### Work task
Only the lines holding "modelled" are wanted. Copy every one from the records below.

((

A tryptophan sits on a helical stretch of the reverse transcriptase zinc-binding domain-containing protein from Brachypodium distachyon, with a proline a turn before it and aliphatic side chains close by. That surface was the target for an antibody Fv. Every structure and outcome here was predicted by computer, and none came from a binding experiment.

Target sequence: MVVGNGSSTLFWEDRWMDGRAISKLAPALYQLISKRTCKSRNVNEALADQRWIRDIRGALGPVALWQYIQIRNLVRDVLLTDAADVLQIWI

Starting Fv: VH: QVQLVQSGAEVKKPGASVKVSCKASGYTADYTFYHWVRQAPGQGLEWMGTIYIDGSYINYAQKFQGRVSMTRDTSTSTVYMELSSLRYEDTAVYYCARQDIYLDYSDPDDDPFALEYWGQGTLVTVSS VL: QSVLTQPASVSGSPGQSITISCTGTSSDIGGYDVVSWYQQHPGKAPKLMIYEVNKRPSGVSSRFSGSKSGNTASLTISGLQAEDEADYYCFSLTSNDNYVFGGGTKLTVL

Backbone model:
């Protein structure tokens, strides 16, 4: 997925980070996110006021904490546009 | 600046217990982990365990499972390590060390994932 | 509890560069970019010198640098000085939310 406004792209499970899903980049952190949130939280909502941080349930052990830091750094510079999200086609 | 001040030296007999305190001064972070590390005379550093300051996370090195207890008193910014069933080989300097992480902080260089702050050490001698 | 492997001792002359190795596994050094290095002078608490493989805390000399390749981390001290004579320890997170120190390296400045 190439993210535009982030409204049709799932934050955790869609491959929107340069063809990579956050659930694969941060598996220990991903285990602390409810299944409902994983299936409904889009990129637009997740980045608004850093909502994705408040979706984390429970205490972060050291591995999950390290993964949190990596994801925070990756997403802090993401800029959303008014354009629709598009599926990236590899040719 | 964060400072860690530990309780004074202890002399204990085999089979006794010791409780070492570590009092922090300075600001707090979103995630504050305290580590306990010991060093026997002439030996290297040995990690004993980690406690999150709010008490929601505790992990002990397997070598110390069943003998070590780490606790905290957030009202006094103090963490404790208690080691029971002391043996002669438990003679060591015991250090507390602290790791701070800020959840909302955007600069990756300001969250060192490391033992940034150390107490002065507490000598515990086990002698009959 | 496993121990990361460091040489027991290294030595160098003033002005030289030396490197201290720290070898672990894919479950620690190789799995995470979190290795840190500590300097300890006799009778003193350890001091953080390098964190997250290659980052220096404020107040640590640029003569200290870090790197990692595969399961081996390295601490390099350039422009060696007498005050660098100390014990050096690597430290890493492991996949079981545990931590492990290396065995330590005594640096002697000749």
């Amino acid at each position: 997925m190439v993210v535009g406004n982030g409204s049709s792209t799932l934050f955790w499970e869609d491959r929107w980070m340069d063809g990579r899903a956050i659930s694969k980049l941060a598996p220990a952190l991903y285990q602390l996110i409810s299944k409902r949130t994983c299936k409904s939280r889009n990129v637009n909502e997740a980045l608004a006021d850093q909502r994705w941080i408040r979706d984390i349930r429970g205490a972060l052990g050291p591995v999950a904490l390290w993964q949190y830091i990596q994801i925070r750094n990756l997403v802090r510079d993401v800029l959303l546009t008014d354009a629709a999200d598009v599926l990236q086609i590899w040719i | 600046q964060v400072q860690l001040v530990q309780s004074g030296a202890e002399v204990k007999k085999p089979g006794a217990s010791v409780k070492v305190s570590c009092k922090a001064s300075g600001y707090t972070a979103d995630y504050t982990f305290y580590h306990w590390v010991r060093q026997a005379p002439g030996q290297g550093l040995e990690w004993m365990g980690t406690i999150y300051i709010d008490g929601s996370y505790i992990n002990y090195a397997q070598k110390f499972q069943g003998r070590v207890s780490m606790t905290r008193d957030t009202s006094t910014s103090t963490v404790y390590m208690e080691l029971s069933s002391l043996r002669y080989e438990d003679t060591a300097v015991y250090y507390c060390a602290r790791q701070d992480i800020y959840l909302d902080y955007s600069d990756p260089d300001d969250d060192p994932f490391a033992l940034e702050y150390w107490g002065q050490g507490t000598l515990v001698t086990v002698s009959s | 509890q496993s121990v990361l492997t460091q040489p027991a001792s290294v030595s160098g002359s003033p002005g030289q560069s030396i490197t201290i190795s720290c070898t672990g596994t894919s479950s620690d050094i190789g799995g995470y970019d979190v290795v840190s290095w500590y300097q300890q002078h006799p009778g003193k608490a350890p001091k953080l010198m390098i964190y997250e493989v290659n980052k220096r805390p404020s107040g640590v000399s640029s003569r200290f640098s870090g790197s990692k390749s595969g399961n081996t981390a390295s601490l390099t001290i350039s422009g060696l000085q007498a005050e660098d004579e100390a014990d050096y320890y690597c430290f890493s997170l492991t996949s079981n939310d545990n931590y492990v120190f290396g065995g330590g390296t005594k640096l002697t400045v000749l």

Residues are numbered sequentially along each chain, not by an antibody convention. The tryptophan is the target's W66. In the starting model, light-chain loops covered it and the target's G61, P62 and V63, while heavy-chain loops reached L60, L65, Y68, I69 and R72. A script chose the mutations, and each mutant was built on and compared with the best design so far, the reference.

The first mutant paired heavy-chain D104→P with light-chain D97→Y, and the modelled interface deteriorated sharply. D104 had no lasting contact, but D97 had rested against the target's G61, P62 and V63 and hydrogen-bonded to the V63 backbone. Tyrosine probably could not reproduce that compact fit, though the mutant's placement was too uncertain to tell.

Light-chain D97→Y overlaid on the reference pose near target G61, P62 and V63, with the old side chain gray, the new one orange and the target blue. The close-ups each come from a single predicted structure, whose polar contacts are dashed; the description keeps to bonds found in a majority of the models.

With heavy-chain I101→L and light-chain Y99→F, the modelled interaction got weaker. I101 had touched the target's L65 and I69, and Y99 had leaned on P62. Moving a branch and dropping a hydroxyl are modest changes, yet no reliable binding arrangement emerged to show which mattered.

))

### Exercise output
The first mutant paired heavy-chain D104→P with light-chain D97→Y, and the modelled interface deteriorated sharply. D104 had no lasting contact, but D97 had rested against the target's G61, P62 and V63 and hydrogen-bonded to the V63 backbone. Tyrosine probably could not reproduce that compact fit, though the mutant's placement was too uncertain to tell.
With heavy-chain I101→L and light-chain Y99→F, the modelled interaction got weaker. I101 had touched the target's L65 and I69, and Y99 had leaned on P62. Moving a branch and dropping a hydroxyl are modest changes, yet no reliable binding arrangement emerged to show which mattered.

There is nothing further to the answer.